Our results suggest that there was an interest within the long COVID community for this type of intervention to be delivered remotely. It remains to be seen as to whether the decline in COVID infection and its potential decrease in severity will lead to a reduction in the number of new long COVID cases arising and whether a similar recruitment could be achieved in future studies.

Further research is warranted, powered to test the effect size of the intervention for an efficacy RCT. Using baseline data from all 100 participants in the current feasibility study, an estimate of the upper 80% confidence interval for the standard deviation of the CFQ is 5.5 units. Assuming an attrition rate of 30% between baseline and the primary endpoint (at 3 months), we calculate that 230 participants would be required in each group (460 in total) to detect a two-point reduction in CFQ scores with 90% power. This could either be as a stand-alone intervention or in conjunction with delivered in-person sessions that focus on lymphatic drainage though specific massage and cranial osteopathic techniques. Introducing a third arm would increase the total sample size to 690. There would also need to be an adjustment for making multiple comparisons.

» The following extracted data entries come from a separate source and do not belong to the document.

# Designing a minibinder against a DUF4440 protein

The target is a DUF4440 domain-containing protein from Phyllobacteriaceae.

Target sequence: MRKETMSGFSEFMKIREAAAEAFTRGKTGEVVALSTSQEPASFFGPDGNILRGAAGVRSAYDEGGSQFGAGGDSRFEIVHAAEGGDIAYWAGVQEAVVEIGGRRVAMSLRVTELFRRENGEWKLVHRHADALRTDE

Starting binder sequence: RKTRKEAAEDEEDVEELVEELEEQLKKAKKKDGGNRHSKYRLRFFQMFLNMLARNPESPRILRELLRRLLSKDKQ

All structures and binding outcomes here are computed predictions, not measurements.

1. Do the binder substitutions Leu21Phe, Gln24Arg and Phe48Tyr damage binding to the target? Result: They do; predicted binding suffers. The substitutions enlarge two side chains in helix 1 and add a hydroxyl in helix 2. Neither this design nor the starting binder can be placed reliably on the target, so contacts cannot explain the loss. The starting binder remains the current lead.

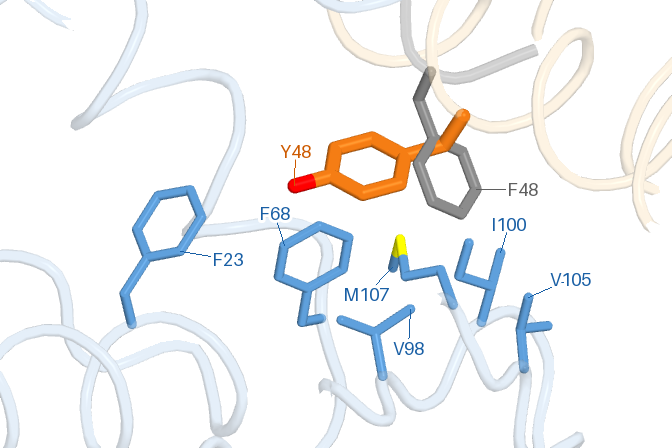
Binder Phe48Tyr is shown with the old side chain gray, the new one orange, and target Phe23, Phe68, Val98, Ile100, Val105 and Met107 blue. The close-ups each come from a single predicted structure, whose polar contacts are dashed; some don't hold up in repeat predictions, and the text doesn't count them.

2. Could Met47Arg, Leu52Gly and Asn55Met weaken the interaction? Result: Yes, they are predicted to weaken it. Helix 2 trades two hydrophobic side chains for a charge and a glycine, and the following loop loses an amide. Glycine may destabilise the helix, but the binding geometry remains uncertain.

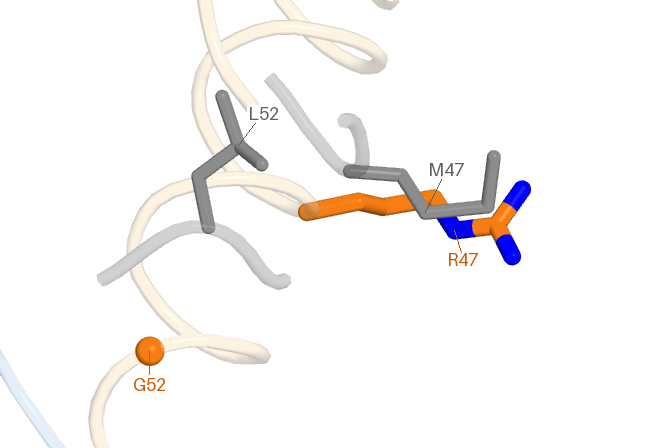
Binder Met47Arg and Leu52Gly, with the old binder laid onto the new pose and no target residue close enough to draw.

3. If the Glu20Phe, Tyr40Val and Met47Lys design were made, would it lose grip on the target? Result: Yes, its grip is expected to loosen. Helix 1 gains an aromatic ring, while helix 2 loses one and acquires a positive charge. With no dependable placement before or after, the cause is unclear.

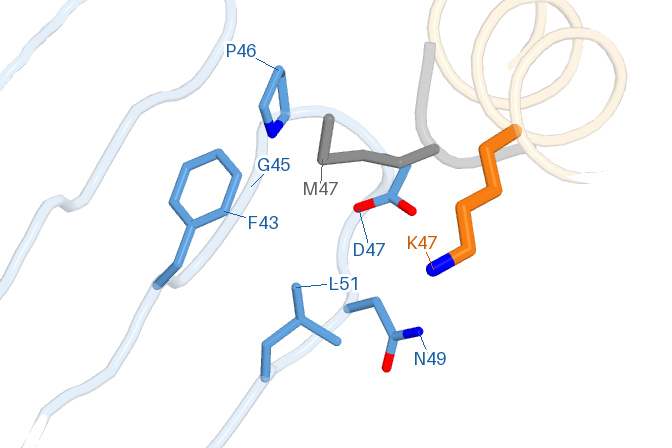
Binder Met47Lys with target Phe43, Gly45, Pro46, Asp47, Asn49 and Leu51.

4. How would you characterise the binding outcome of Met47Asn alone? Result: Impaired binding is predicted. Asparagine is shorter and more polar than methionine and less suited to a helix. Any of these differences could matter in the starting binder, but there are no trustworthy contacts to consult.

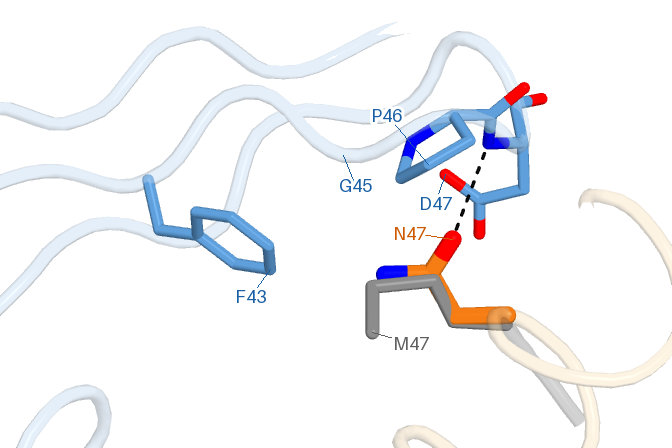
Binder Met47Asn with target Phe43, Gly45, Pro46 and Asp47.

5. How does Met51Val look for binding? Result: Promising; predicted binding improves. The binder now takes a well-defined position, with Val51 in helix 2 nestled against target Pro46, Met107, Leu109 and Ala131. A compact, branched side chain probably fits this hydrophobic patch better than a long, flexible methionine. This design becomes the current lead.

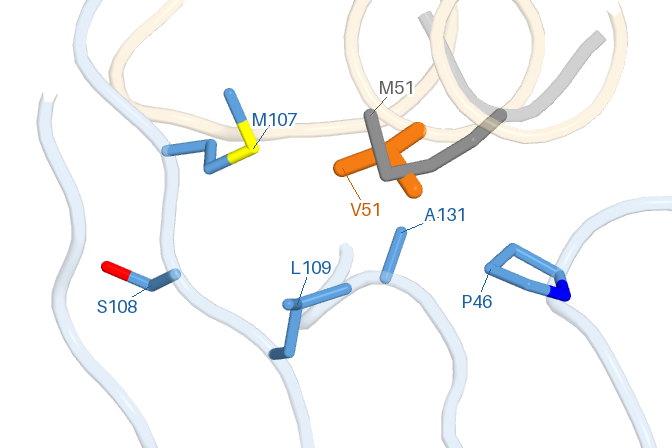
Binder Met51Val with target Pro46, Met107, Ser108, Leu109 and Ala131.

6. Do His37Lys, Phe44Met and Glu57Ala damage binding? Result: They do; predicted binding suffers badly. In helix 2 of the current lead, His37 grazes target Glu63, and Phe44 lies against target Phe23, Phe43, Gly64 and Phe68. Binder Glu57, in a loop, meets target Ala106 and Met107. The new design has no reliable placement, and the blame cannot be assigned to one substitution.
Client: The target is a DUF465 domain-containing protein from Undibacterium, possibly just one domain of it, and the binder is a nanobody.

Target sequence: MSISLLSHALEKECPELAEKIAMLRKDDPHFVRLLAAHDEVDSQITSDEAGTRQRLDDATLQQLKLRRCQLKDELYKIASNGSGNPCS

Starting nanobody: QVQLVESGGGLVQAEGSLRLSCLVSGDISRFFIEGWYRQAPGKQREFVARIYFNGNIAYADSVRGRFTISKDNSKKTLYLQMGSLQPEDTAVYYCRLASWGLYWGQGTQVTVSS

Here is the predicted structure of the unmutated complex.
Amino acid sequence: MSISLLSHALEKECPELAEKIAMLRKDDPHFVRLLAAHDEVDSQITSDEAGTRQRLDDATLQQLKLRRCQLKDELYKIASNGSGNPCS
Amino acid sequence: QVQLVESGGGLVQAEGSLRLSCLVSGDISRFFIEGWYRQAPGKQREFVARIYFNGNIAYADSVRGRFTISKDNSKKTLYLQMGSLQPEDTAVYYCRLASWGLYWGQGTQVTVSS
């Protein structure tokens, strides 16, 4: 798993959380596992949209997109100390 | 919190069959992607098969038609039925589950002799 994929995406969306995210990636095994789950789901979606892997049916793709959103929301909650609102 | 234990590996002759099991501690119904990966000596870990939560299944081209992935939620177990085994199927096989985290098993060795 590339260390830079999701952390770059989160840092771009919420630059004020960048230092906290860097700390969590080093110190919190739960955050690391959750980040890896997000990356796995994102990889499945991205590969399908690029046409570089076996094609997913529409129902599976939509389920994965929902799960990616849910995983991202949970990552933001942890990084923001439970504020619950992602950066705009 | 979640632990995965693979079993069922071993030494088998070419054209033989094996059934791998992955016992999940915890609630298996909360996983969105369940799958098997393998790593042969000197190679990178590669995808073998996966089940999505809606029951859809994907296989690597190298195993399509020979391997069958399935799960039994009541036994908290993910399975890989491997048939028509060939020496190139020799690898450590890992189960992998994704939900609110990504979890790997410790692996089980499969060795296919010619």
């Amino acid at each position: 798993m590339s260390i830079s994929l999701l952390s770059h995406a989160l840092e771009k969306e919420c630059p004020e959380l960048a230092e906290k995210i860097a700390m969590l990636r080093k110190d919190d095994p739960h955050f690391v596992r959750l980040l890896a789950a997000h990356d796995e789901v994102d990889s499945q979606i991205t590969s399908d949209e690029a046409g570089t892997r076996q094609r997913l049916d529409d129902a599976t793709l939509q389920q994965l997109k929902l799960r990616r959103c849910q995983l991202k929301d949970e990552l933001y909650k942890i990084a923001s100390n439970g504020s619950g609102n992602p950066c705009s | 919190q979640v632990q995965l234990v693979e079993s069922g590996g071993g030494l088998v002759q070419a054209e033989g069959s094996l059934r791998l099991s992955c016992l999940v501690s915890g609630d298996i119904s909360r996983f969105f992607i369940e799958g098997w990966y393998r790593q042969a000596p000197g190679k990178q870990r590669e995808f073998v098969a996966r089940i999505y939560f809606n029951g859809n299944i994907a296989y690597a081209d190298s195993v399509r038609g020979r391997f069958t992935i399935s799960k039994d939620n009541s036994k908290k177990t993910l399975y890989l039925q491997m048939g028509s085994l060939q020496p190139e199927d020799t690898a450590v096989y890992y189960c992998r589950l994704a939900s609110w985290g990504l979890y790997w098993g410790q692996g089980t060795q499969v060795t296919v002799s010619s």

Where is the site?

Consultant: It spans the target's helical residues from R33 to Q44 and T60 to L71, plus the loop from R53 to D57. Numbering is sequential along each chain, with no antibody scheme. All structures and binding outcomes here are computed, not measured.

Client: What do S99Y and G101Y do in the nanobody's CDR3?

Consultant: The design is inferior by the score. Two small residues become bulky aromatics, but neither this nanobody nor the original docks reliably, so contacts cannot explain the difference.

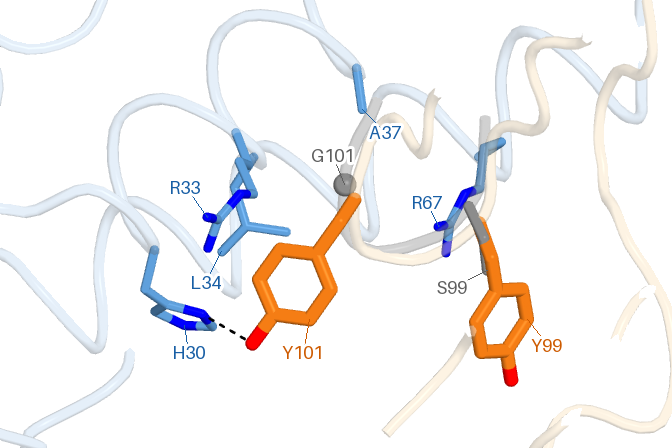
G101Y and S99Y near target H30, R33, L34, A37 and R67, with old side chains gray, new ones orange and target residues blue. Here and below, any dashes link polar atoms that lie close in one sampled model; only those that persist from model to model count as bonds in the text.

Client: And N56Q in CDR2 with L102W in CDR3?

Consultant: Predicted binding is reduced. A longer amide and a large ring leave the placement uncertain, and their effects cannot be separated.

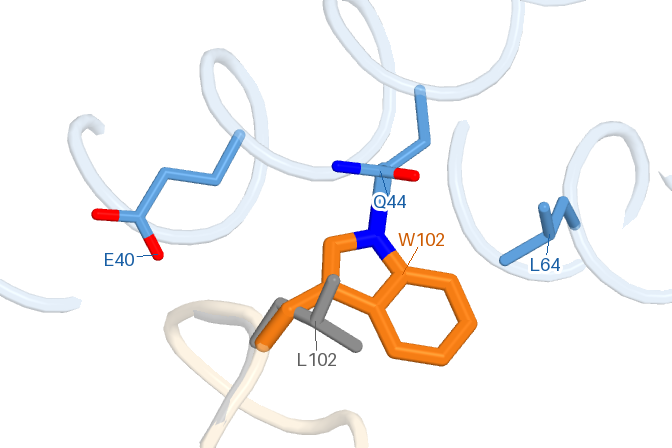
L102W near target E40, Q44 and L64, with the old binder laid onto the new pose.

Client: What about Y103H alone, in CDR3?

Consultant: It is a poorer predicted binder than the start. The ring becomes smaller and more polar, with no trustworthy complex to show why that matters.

For individuals who are housebound or not able to attend the hospital because of mobility issues, this is an ideal approach, and so fills a gap in existing care provision.

Our team currently believes that many of those with long COVID after 12–18 months will develop ‘long’ long COVID and are likely to be diagnosed with ME/CFS in the future. This is similar to the progression seen following glandular fever, to post Epstein–Barr Virus (EBV) syndrome, then to ME [21].

Spontaneous remission in long COVID is higher than in ME [22] (evidenced by three participants (5.9%) returning intervention packs after 3 months in the wait-list arm of the trial). Future trials could address this by considering the inclusion of two types of patients, namely participants with long COVID and those with diagnosed ME/CFS as a distinct other group.

A point to take into account is that the wait-list control group was given access to the intervention after 12 weeks, providing an opportunity to experience the same use of the intervention, although some authors suggest that this might contribute to a nocebo effect where waiting to access a treatment limits participants’ self-healing behaviors [23].

As a feasibility RCT, we aimed to compare recruitment and retention of those using a self-help intervention to reduce long COVID-related fatigue. While the two-stage approach worked remotely, it is uncertain if the same enthusiasm for the study and its methodology would remain now that there are no further COVID lockdowns.

The wait-list strategy was employed so as to give all participants access to the treatment. This is in keeping with good osteopathic research and medical research practice. The higher attrition rate in the intervention group is thought to be related to the time required each day to undertake the self-help intervention as supported by the participant interviews.

We accept that a wait-list control has the potential for exaggerated effect sizes/bias in intervention effect estimates and difficulties in attributing improvements to the intervention itself (vs. natural recovery). However, this was not the primary focus of our study. Participants in the wait-list group were happy enough to wait their turn for the intervention, but there was an obvious drop in numbers in the intervention group after the 3-month follow-up. We cannot say whether this was simply fatigue or whether it was due to the intervention itself.

It is possible that many of those who were lost to follow-up either did not comply with the intervention or experienced side effects. Without carrying out qualitative interviews with all participants, this is impossible to ascertain.